I will write a new blogpost in the near future on how we can have this whole thing deployed before the kubelet starts.

It really works Link to heading

As per all the previous examples, I am leveraing the super handy containerlab and by running the setup.sh script from my repo you’ll get what’s described above.

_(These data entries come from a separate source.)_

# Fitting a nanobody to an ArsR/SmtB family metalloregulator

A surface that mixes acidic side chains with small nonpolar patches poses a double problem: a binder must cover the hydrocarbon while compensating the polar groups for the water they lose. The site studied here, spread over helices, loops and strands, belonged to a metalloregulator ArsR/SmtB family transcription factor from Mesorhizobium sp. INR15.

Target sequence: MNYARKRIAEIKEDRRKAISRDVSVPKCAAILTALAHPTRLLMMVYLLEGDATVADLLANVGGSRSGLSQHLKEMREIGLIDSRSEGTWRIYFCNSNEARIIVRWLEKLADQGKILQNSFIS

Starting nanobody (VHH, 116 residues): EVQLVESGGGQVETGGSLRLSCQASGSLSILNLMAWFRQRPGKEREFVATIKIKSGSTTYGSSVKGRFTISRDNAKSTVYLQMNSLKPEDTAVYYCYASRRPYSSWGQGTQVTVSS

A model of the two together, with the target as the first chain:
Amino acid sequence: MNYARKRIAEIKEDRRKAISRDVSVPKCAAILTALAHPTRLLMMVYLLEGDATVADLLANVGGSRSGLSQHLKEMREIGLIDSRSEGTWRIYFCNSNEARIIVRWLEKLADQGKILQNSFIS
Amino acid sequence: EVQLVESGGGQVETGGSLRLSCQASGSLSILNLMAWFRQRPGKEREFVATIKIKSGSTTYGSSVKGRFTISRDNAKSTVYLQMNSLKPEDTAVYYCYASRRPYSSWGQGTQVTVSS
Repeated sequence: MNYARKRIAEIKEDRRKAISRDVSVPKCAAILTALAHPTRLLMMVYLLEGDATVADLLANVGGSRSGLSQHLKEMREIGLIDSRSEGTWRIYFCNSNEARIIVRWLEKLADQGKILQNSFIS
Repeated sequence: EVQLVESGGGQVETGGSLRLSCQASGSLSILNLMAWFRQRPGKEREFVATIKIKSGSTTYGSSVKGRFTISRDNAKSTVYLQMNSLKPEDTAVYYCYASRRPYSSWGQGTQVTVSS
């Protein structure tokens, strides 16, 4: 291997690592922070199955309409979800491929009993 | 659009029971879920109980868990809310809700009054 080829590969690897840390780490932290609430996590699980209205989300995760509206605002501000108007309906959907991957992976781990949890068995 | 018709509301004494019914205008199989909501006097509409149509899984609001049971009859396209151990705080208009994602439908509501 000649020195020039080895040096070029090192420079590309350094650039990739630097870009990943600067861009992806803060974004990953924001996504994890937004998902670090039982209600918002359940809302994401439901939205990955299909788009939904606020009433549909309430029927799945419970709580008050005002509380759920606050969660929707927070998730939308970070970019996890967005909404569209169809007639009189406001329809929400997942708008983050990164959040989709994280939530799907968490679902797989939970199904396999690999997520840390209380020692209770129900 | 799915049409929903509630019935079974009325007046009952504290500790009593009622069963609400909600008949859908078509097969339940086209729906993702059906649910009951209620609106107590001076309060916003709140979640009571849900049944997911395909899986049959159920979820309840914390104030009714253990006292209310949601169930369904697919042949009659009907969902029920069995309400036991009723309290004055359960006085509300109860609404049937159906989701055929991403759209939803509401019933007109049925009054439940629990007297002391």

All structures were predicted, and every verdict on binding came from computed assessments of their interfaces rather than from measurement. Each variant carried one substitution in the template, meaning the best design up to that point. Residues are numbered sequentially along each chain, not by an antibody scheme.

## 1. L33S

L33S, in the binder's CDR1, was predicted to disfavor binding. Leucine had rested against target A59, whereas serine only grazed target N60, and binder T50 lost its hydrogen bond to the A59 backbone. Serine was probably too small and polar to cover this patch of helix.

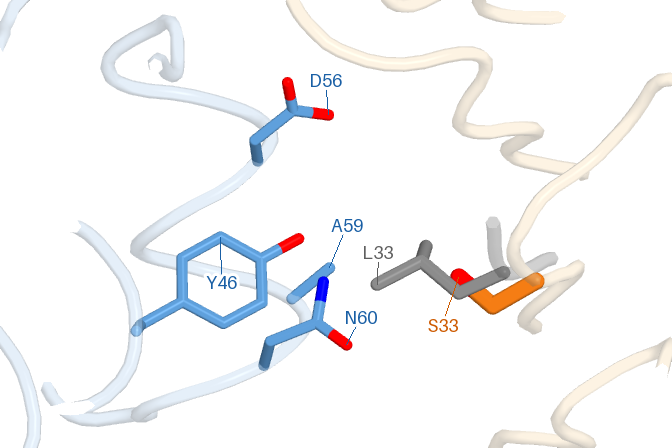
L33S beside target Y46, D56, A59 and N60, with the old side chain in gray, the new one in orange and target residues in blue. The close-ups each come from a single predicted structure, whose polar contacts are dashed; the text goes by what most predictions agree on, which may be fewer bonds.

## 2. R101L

The usual ping the pod from the remote host works fine because the pod CIDR is carries as a L3EVPN route to the other leaf:

docker exec -it clab-kindpods-HOST1 ping 10.244.0.6
PING 10.244.0.6 (10.244.0.6) 56(84) bytes of data.
64 bytes from 10.244.0.6: icmp_seq=1 ttl=61 time=0.649 ms
64 bytes from 10.244.0.6: icmp_seq=2 ttl=61 time=0.378 ms
^C
--- 10.244.0.6 ping statistics ---
2 packets transmitted, 2 received, 0% packet loss, time 1037ms
rtt min/avg/max/mdev = 0.378/0.513/0.649/0.135 ms

And by tcpdumping, we ensure the packet is really being encapsulated via VXLan and is not taking some rougue route:

 tcpdump -i eth2 -nn
tcpdump: verbose output suppressed, use -v[v]... for full protocol decode
listening on eth2, link-type EN10MB (Ethernet), snapshot length 262144 bytes
11:20:26.825604 IP 100.64.0.1.40319 > 100.65.0.2.4789: VXLAN, flags [I] (0x08), vni 100
IP 192.168.10.1 > 10.244.0.6: ICMP echo request, id 2, seq 33, length 64
11:20:26.825724 IP 100.65.0.2.40319 > 100.64.0.1.4789: VXLAN, flags [I] (0x08), vni 100
IP 10.244.0.6 > 192.168.10.1: ICMP echo reply, id 2, seq 33, length 64

To sum up Link to heading

Making a kubernetes controller out of this will enable some fancy networking capabilities for our clusters, such as joining EVPN networks in a dynamic (and crd controlled!) fashion.

Let’s see what’s at the end of this rabbit hole, as every time it reveals itself to be deeper!